Em texto anterior (“Demonstrar ou experimentar o conceito de Deus”) vimos como a História da Filosofia tem discutido a validade de se encontrarem provas incontestáveis da existência de Deus, havendo quem defenda a ilegitimidade dessa busca, porquanto a crença num ser divino superior à ordem humana tem mais a ver com a fé do que com a tangibilidade da demonstração.
Sobre essa questão há um quadro bastante interessante do holandês Gerrit von Honthorst, que explicita de forma eloquente a tese da impossibilidade de demonstrar o objeto dessa fé. É «Cristo diante do Sumo Sacerdote», que foi pintado cerca de 1617 e faz parte da riquíssima coleção da National Gallery.
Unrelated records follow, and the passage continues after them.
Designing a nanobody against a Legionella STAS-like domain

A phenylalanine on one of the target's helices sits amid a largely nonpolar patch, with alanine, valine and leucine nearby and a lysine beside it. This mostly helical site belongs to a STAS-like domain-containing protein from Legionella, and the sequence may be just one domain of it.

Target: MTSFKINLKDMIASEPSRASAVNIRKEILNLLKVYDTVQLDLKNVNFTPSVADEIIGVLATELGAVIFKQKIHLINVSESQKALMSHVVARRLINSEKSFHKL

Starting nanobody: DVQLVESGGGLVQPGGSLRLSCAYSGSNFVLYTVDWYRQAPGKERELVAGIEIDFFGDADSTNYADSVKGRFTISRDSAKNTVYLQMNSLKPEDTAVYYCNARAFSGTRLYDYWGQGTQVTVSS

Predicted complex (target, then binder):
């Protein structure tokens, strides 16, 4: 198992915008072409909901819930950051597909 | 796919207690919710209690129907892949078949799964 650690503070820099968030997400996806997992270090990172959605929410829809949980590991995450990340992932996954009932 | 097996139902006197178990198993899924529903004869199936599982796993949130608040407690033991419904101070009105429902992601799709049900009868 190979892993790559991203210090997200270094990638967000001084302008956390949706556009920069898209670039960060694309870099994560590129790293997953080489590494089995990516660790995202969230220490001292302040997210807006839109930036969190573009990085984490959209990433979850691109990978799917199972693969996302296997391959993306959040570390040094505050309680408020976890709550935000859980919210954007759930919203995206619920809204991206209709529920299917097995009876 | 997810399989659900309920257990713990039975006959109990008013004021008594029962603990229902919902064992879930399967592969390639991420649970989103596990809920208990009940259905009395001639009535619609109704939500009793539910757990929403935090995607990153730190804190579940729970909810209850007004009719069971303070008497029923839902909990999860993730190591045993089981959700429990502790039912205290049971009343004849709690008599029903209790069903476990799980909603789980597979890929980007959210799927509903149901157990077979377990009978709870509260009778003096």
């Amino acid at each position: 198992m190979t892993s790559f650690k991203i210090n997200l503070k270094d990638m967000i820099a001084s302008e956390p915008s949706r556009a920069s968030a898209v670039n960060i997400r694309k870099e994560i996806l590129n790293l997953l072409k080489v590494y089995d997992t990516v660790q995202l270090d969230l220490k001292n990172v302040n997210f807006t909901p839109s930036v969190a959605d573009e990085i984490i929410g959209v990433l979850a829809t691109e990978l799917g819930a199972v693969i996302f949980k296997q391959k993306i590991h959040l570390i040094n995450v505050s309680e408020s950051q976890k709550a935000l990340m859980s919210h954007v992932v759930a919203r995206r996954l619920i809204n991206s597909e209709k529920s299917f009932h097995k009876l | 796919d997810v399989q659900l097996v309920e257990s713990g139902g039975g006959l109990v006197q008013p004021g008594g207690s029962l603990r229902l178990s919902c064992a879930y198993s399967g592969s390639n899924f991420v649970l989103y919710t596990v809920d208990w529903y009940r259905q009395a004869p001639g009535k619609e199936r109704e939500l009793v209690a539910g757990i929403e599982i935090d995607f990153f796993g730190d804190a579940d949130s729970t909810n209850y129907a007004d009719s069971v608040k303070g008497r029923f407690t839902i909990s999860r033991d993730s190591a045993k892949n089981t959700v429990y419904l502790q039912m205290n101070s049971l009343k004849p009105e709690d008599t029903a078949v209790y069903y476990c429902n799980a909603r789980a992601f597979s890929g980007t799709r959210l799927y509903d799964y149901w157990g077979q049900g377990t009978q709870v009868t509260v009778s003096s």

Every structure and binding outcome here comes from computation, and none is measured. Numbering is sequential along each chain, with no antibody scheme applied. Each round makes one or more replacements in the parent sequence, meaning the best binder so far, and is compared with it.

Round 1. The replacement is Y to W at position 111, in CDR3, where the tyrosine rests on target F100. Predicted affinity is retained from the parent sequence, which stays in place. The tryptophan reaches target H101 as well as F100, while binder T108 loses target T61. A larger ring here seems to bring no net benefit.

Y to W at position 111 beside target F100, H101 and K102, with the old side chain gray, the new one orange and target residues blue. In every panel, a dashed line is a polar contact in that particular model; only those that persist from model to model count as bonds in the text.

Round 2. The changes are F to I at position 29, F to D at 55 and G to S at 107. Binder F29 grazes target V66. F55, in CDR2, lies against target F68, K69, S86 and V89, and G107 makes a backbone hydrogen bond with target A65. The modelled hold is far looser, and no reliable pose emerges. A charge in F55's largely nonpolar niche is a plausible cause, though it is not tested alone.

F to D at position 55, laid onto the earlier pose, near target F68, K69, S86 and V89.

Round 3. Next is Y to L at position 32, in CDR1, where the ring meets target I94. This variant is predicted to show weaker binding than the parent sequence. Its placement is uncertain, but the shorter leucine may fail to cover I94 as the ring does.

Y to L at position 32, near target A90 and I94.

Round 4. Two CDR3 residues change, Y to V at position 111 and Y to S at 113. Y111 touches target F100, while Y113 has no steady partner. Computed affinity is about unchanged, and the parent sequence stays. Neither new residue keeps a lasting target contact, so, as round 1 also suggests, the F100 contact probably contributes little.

O artista da escola de Utrecht baseou-se numa passagem bíblica (Mateus 26: 57-66) em que se conta como, levado por soldados romanos, Cristo enfrenta Caifás e tem de responder a duas questões fundamentais: quem é e quem pretende ser?
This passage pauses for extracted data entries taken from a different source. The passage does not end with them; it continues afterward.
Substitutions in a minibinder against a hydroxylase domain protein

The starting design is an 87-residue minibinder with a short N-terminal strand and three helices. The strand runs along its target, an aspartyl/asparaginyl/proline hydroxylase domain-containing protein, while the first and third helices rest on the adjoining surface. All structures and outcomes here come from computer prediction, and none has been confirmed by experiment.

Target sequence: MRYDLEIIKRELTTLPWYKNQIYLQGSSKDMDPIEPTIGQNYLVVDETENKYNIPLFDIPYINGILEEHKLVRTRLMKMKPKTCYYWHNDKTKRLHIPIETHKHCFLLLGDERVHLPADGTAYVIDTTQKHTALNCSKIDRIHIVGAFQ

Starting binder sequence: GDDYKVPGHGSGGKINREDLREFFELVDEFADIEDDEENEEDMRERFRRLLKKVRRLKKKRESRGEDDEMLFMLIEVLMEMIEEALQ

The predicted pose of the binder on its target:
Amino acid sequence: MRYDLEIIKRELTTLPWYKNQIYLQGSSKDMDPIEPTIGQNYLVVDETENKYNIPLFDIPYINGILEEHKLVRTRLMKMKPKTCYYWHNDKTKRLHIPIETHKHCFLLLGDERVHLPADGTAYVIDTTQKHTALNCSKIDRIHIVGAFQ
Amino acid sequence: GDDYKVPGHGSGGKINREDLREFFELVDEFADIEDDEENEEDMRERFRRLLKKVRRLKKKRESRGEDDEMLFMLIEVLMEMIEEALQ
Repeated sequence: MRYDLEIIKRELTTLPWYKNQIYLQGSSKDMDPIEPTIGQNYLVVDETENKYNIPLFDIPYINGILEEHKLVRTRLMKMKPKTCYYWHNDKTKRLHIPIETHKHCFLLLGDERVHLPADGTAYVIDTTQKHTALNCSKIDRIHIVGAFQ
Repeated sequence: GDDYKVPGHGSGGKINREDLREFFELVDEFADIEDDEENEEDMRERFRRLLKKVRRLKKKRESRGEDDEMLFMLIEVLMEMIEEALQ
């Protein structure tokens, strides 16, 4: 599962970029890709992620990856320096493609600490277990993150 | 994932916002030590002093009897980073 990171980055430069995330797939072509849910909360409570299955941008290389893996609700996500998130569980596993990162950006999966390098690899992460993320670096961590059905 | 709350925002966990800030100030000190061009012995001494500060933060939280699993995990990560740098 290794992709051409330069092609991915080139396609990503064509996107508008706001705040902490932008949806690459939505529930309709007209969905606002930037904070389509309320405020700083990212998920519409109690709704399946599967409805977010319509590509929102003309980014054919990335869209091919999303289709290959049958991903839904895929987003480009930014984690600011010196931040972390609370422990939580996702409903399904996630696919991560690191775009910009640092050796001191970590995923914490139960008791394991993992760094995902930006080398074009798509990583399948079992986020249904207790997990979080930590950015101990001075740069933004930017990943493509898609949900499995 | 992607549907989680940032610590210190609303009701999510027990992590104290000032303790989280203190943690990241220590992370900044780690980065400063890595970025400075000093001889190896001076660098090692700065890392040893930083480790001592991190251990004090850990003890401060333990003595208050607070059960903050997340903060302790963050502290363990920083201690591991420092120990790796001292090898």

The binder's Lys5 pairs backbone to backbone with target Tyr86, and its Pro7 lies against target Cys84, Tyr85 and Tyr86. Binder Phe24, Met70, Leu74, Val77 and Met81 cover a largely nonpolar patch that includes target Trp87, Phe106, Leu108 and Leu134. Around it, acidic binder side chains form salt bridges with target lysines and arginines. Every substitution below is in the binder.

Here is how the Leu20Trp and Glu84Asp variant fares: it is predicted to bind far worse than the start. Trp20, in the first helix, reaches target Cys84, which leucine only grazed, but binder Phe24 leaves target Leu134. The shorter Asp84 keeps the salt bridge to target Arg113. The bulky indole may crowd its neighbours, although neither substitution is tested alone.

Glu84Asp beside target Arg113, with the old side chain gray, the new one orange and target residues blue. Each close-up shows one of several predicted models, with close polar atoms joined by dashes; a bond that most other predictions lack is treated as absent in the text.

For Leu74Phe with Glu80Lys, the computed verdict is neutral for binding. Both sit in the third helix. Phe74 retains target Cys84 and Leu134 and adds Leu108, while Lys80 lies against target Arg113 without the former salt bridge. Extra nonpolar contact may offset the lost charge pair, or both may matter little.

De acordo com a lei judaica, que está contida no livro aberto em frente do Sumo Sacerdote, a pretensão de ser o Messias era punível com a morte.
Este é dos quadros mais importantes do pintor, que reflete a influência de Caravaggio, já que Honthorst vivera em Roma no período em que se abalançara a esta obra.
Exemplo da experiência da fé face à Razão, Cristo só se limita a dizer que é o filho de Deus. É que experimentando-se a si mesmo, terá adquirido a consciência da sua ascendência. Mas o silêncio perante a autoridade religiosa revela a intransmissibilidade dessa experiência.
Elemento fundamental do quadro é a vela quase no centro da composição. Ora a vela simboliza a incandescência interior. Mas querendo-se sentir o calor da chama, é-se obrigado a ir ao seu interior, mesmo com o risco da própria vida.
Não se pode, pois ser e saber ao mesmo tempo. A “experiência” de Deus equivale a permitir o eclipse das faculdades fundamentais da Razão.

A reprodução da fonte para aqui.